Hemispherical pan or dish-shaped trace fossils from the Cenozoic of the Central Patagonia are attributed to the burrowing action of cicadas. A new ichnotaxon, Feoichnus challa igen. et isp. nov. is characterized by its hemispherical shape, mostly subvertical orientation, smoothed internal lining showing knobbly surface texture, and rough and irregular external surface devoid of ornamentation. The wall is composed of a lining plus a layer of soil material consolidated passively by cicada excretions. In other specimens the wall shows a repetition of linings and soil layers reflecting changes in the position of the chambers. Grooves, which represent traces of roots originally related to the feeding activities of cicada nymphs, are located in the wall of many specimens of F. challa. These grooves are subvertical to subhorizontal and show smooth surfaces with longitudinal striations. The cicadan origin of these traces is supported by comparison of the fossils to modern cicada nymph chambers and by laboratory experiments.
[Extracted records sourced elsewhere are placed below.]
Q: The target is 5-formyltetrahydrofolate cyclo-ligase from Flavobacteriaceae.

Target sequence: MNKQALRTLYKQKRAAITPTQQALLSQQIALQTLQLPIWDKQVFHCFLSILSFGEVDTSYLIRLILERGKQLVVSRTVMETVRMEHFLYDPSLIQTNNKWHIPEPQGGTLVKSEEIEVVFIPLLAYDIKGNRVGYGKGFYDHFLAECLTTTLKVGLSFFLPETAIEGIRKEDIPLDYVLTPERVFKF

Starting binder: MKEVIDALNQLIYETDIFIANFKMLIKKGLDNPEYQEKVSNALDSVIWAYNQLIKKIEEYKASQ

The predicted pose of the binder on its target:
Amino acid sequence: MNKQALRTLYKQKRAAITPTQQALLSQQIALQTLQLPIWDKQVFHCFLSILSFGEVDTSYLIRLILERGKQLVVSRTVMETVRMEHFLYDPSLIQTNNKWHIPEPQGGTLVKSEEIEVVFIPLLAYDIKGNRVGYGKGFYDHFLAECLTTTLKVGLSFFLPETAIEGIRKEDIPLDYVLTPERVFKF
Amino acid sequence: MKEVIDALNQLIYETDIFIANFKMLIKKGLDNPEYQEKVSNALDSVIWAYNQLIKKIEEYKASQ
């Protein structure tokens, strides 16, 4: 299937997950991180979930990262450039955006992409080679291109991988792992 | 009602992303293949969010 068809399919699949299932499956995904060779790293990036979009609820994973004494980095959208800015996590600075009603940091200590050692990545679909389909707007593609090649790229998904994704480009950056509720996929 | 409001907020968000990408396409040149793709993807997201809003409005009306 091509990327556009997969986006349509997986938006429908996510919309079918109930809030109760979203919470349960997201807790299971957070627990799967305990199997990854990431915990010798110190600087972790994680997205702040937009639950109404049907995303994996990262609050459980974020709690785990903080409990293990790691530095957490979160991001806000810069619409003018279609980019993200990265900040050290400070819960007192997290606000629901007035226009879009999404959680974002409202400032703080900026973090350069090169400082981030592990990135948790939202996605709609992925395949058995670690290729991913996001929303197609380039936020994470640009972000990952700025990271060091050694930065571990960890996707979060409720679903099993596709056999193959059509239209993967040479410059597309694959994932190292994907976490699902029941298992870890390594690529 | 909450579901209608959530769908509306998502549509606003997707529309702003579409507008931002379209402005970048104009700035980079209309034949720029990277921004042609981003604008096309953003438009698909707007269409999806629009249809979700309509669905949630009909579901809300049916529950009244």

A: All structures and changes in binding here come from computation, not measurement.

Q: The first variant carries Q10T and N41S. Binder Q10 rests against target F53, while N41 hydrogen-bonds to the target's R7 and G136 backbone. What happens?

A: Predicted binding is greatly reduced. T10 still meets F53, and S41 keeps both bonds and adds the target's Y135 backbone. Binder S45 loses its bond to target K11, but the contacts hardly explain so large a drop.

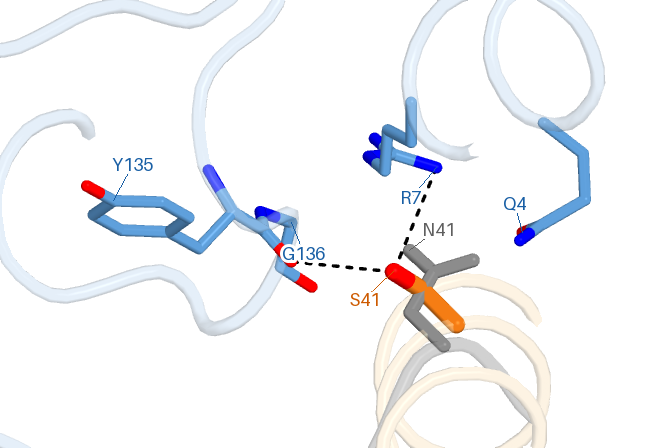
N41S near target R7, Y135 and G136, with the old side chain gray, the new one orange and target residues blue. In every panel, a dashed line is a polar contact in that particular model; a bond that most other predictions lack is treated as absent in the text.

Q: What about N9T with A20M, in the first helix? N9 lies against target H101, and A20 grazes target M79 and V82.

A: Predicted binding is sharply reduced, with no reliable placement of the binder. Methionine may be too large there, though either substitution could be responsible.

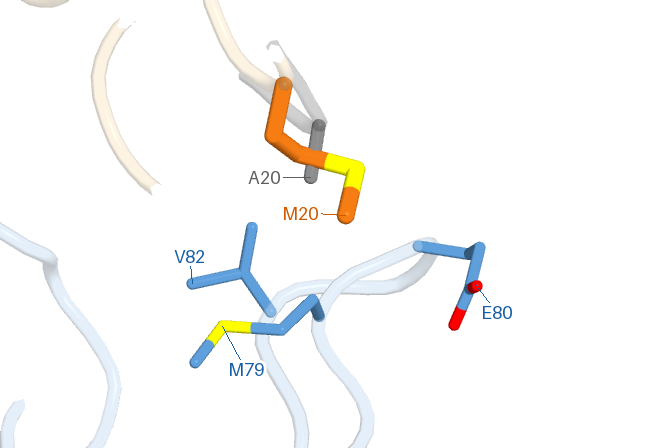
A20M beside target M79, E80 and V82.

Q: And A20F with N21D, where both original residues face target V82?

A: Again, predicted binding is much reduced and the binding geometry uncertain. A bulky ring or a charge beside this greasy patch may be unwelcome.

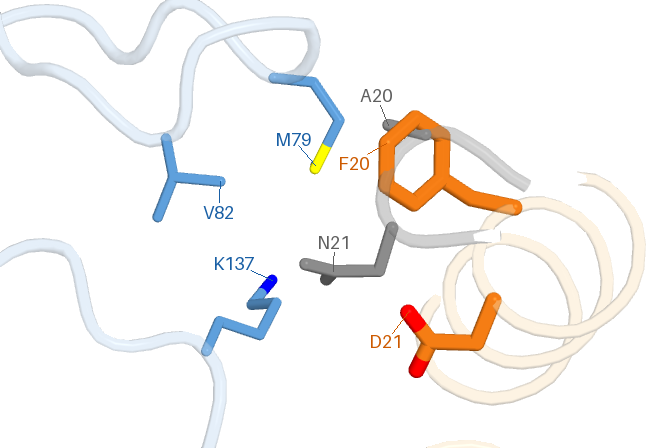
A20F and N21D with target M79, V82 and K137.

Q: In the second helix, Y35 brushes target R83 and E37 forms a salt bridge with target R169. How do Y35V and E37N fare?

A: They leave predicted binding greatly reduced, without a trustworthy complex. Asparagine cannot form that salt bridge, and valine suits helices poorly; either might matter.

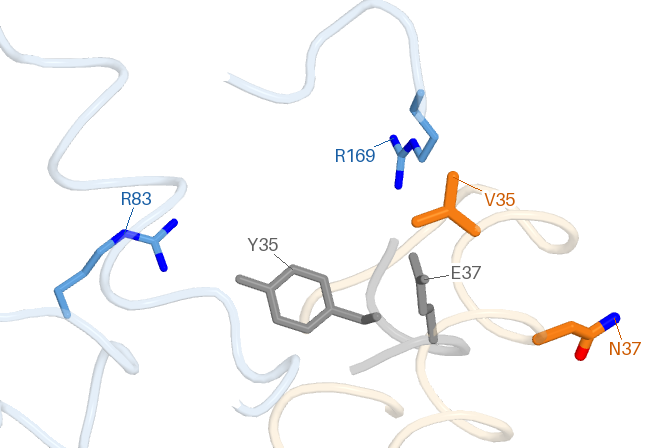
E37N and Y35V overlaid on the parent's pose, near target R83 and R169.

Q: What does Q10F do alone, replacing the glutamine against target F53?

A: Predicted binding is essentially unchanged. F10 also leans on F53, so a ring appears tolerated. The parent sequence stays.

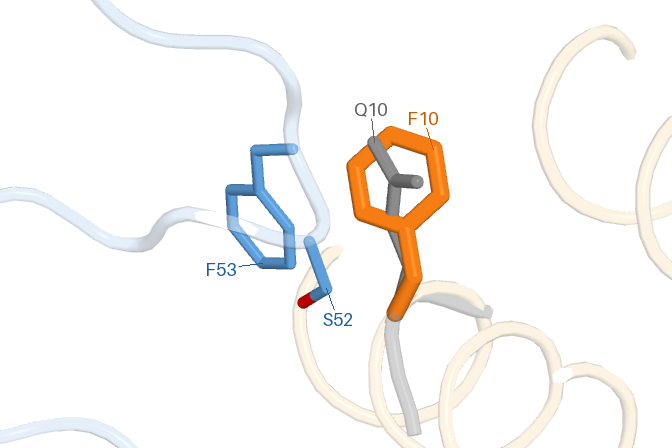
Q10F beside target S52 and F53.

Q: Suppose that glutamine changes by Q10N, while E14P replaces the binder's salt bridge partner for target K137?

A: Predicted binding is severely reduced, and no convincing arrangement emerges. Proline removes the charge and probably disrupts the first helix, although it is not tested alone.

The most significant characters that emerged from the comparison are the differential preservation of the basal part of the chambers, the interior lining with similar surface texture, and the presence of root traces in the wall and in the interior of the chamber. Additional records of F. challa from the Cretaceous-Pliocene of the USA, the Oligocene of Ethiopia, and the Miocene of the United Arab Emirates and Kenya complete the current information yielded by the known body fossil record to help understand the evolutionary history of cicadas.